WFA alleges that their in-house attorney, Steven Satter, assisted seven brokers in forming their own independent advisory firm, RIA, based in Cincinnati. Satter is legal counsel for the new firm. The claim also alleges that Satter used and still uses confidential, in-house information in helping these brokers while still working for WFA. All violated their employment agreements.
In response to the petition filed in federal court by WFA, Satter filed briefs indicating that although he was not a registered broker with FINRA, he was, in fact, an “associated person.” If Satter’s request is successful, WFA could be forced into arbitration with FINRA over an employment agreement. Although he was not registered and not a broker, he performed many functions as an officer of WFA. The petition adds that Satter “had the authority to bind WFA and routinely did so, signing countless settlement agreements and other legally binding documents on WFA’s behalf.”
But in a previous legal action in 2021, Satter filed a motion to quash an order from a prior FINRA arbitration that denied him the status of an “associated person.” This arbitration involved UBS against a former financial advisor who moved to Wells Fargo. In it, Satter argued that he was never an associated person, and therefore, FINRA had no jurisdiction.
Satter seems to have changed his mind, according to his attorneys, and is researching the issue for a possible reconsideration.

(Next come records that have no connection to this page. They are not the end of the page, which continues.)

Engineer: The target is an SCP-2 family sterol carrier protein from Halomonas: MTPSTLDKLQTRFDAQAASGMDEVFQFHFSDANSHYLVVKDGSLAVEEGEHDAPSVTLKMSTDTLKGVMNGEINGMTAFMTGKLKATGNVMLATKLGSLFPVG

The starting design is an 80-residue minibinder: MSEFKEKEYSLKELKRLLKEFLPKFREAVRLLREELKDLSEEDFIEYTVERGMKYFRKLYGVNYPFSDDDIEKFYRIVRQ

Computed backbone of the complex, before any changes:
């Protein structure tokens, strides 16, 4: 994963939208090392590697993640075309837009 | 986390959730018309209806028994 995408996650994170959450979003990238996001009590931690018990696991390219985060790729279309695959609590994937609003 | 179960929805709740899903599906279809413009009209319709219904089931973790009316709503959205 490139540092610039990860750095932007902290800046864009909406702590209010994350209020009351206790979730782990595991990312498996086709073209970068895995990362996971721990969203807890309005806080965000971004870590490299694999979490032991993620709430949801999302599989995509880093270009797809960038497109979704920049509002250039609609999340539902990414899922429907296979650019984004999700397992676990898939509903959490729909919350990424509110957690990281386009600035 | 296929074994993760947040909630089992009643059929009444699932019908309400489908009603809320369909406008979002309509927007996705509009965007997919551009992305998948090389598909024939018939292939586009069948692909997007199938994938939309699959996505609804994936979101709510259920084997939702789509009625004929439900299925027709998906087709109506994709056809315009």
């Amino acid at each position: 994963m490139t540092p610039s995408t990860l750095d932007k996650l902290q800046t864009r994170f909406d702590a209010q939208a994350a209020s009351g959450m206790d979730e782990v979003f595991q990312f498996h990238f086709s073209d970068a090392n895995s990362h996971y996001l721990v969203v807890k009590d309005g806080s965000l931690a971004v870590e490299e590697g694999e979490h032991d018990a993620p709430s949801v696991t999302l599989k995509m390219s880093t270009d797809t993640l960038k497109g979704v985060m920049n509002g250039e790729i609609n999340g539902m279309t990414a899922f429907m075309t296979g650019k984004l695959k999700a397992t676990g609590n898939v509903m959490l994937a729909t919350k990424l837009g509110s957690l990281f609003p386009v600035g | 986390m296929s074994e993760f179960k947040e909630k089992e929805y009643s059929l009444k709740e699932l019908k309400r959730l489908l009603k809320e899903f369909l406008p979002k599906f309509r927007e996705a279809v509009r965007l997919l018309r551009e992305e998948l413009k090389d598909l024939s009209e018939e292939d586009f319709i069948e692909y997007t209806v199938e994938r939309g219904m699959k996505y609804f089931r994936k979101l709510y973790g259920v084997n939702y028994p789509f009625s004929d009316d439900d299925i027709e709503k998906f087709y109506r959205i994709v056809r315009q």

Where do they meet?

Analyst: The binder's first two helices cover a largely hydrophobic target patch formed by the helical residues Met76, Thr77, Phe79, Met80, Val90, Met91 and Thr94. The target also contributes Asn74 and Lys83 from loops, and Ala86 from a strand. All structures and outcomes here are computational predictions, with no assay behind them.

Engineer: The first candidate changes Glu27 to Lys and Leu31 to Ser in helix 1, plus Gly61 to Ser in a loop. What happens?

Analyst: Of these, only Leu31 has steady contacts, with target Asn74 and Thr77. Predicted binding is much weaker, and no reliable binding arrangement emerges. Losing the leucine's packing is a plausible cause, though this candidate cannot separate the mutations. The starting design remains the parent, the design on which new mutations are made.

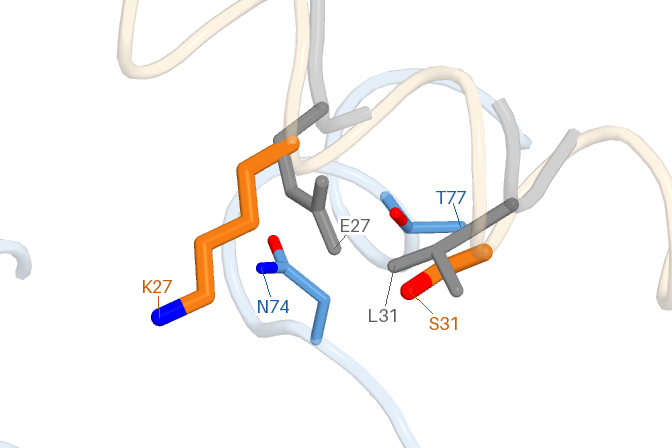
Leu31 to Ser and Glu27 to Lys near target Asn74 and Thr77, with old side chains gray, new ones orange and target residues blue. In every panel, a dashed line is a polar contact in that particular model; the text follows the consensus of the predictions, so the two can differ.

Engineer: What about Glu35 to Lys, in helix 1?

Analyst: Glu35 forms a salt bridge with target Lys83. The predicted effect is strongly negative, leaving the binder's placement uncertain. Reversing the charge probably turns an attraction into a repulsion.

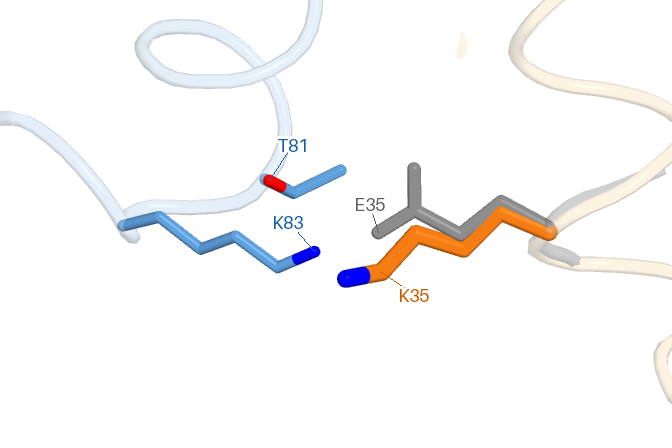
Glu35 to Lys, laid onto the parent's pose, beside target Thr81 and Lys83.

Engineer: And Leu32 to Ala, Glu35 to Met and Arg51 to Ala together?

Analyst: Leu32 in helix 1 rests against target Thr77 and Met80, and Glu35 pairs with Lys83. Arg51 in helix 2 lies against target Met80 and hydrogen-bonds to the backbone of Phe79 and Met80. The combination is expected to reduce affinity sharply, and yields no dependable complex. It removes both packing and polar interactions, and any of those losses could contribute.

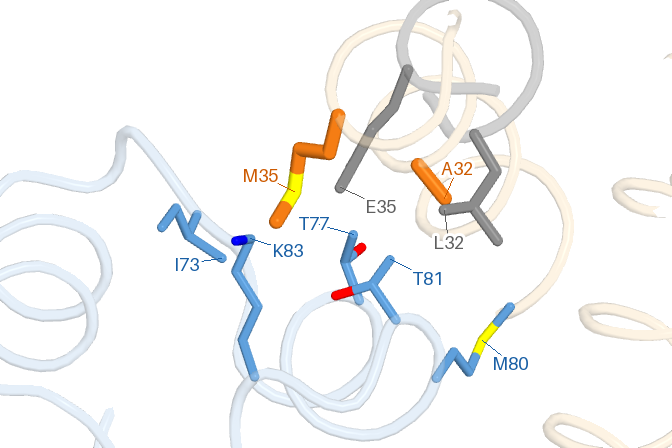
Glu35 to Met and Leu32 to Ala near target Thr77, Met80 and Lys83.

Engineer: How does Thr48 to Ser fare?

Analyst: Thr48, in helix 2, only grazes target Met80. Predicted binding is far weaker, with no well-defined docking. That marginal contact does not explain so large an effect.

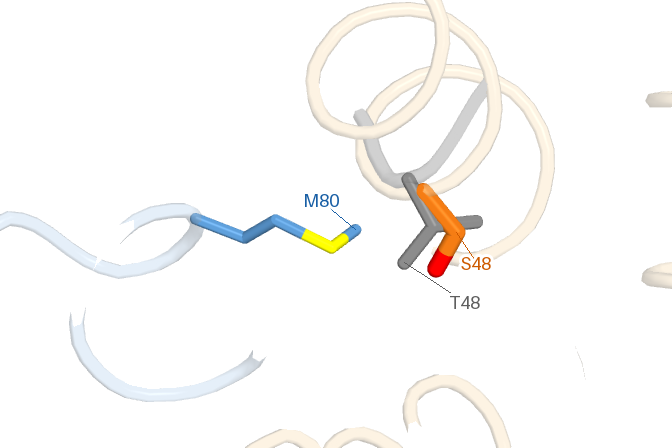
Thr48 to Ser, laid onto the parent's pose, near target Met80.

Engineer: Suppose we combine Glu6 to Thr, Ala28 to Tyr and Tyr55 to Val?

The FINRA Associated Person
This term usually describes someone who is related to a broker, such as a spouse, child, sibling, or parent, as described in FINRA Rule 3210.
Should Satter be successful in becoming an “associated person,” the ruling could expand the definition to include others who would need to go though FINRA arbitration.
In the article, Silver Law founder Scott Silver said, “This case could open the door to allow investors who have been wronged by a brokerage firm to name the unregistered principals as respondents in FINRA arbitration.” Should Satter succeed in getting the case into arbitration, “I think it will raise alarm bells for officers and directors who believe they are evading regulatory oversight by not being registered,” Silver added.
Satter’s previous denial of being an “associated person” may work against his argument.